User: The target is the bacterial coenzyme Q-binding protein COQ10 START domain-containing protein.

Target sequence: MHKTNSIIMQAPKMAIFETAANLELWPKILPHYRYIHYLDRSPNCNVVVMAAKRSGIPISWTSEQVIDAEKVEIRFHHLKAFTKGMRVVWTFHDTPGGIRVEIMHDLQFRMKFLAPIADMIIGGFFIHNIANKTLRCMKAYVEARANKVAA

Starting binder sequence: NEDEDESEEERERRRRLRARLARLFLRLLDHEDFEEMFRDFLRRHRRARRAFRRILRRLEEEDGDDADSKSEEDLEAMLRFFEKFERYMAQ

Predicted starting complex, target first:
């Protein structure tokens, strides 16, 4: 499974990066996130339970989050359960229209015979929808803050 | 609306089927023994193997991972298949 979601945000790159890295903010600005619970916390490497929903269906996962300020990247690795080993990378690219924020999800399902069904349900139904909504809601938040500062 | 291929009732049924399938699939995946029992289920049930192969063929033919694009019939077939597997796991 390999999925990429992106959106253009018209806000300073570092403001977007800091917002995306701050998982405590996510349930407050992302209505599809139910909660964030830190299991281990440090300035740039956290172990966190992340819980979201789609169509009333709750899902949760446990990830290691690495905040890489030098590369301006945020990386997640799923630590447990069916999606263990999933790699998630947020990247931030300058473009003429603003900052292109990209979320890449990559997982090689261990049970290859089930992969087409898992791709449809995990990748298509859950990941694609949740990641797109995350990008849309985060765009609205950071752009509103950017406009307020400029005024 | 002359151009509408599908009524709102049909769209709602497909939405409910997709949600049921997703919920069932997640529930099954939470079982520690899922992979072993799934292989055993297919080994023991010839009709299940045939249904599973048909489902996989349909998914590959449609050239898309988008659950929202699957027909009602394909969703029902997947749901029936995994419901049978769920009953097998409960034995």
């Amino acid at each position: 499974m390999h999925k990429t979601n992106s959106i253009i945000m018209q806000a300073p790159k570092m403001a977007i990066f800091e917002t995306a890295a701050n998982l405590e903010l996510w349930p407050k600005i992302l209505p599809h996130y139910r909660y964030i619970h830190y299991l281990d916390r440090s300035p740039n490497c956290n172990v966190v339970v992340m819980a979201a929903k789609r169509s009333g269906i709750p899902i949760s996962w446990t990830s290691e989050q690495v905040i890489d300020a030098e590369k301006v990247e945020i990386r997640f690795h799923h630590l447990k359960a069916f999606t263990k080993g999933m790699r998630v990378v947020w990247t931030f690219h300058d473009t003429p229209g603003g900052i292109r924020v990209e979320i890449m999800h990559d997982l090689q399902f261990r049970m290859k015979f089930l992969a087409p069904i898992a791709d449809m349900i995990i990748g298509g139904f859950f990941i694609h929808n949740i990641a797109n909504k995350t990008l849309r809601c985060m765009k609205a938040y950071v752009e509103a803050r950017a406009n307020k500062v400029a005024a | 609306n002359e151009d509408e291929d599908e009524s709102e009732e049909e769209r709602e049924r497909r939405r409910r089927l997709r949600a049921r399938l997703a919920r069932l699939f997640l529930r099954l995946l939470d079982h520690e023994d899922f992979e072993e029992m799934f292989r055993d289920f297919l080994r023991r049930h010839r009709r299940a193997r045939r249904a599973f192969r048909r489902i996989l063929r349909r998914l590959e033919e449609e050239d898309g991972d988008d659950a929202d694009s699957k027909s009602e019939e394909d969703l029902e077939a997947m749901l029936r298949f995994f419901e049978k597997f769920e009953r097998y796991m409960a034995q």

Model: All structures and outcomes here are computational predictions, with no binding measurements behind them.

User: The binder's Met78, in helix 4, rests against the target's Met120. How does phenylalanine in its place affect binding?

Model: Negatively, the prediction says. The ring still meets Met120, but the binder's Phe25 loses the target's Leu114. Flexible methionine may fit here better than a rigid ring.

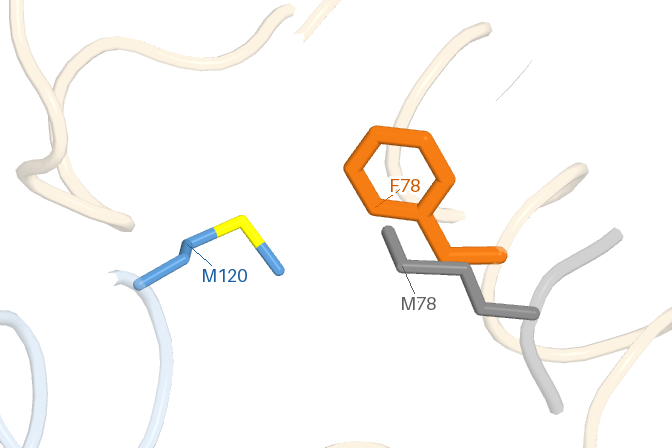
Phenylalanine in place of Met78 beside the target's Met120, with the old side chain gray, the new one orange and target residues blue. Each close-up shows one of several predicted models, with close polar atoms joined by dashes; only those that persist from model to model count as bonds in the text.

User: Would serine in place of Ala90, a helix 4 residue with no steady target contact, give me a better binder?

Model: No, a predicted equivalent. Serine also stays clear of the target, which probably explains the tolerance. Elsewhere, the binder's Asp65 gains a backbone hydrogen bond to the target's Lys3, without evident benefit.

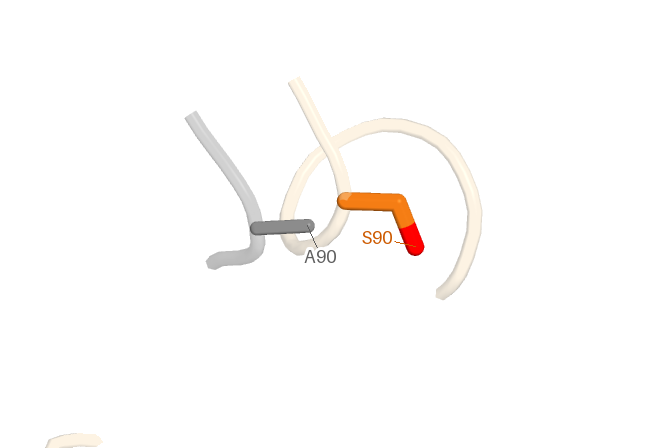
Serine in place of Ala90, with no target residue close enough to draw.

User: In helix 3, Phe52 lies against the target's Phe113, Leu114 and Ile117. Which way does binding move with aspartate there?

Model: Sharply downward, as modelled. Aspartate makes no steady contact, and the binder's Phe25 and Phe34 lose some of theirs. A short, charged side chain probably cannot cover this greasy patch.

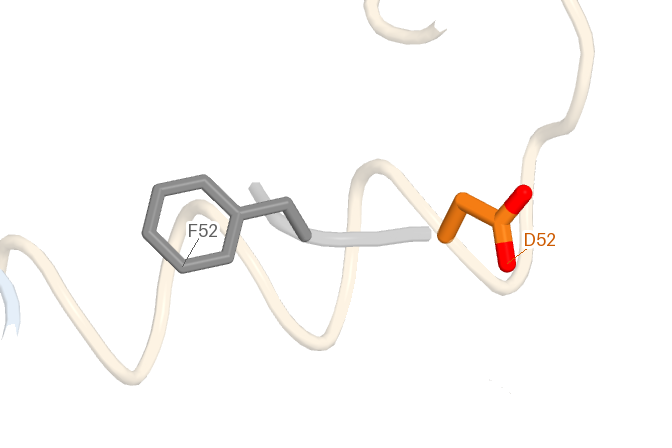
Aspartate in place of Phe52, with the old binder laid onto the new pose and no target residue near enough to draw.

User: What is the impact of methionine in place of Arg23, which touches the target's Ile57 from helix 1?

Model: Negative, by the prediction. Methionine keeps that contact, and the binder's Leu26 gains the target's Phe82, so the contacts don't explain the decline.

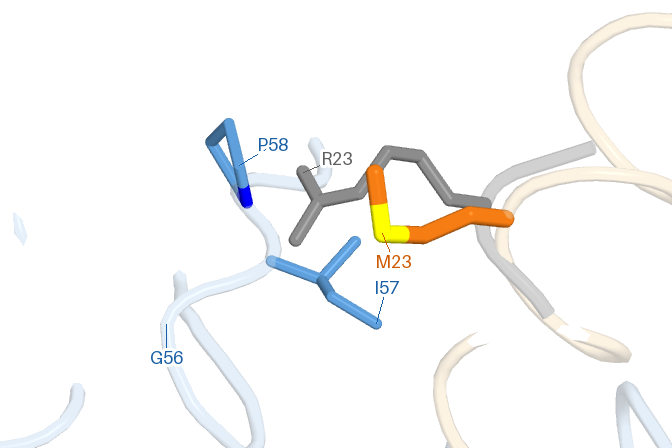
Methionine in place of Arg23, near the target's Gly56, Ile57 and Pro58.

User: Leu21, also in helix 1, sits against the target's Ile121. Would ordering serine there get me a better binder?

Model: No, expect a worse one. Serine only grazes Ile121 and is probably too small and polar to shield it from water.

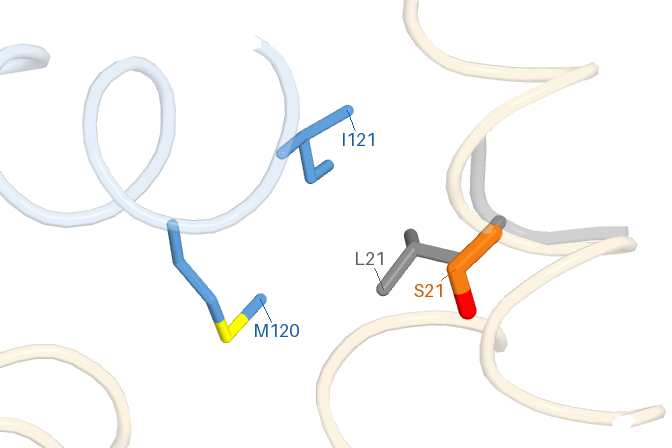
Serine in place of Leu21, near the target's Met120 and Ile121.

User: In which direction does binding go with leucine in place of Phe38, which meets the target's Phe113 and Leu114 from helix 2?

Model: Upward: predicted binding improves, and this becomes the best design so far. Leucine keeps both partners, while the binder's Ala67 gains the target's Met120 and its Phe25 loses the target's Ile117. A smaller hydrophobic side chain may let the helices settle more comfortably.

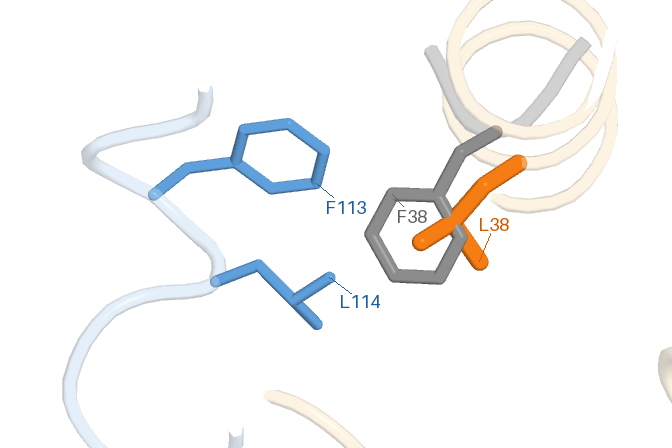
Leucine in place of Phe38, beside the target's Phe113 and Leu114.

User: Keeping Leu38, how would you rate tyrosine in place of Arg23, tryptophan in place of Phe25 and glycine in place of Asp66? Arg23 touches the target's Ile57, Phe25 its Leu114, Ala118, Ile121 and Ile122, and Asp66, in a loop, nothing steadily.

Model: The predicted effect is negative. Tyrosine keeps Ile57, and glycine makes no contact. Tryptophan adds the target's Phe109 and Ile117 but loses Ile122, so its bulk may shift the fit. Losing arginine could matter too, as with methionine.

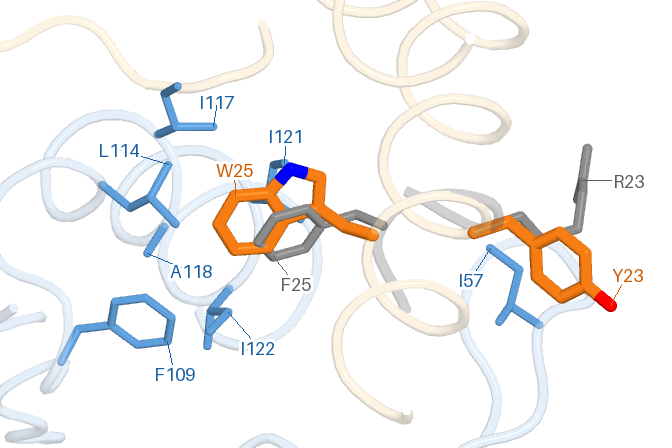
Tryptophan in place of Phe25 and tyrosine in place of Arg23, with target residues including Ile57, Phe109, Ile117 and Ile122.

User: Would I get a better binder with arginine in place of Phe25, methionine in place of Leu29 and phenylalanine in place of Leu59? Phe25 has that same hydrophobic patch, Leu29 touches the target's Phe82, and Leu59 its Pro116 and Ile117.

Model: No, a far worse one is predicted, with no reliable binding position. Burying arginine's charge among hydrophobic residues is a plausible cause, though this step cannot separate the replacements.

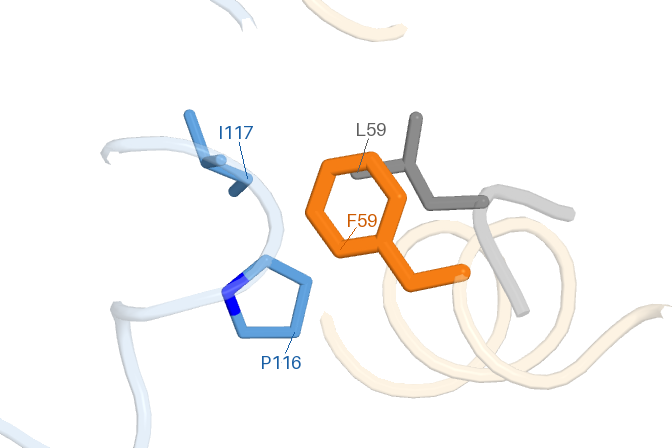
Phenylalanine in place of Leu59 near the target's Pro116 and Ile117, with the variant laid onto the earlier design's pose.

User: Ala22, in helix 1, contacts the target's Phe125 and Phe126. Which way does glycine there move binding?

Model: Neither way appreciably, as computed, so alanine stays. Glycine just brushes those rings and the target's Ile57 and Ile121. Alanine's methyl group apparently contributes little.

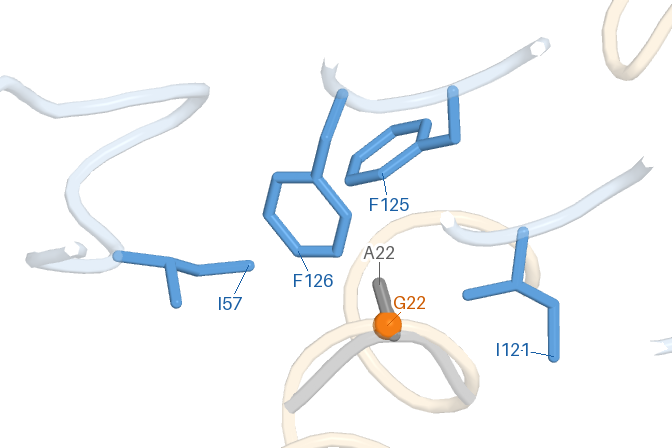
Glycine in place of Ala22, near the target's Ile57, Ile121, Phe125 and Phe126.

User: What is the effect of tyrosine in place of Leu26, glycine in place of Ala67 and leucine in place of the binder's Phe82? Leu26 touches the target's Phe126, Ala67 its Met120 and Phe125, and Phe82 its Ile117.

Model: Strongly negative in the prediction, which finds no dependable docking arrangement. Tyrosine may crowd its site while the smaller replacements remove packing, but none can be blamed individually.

--- Exercise aim ---
Number of lines with the string "touches" in them: give it by itself, based on the listing above.

--- Result of this task ---
4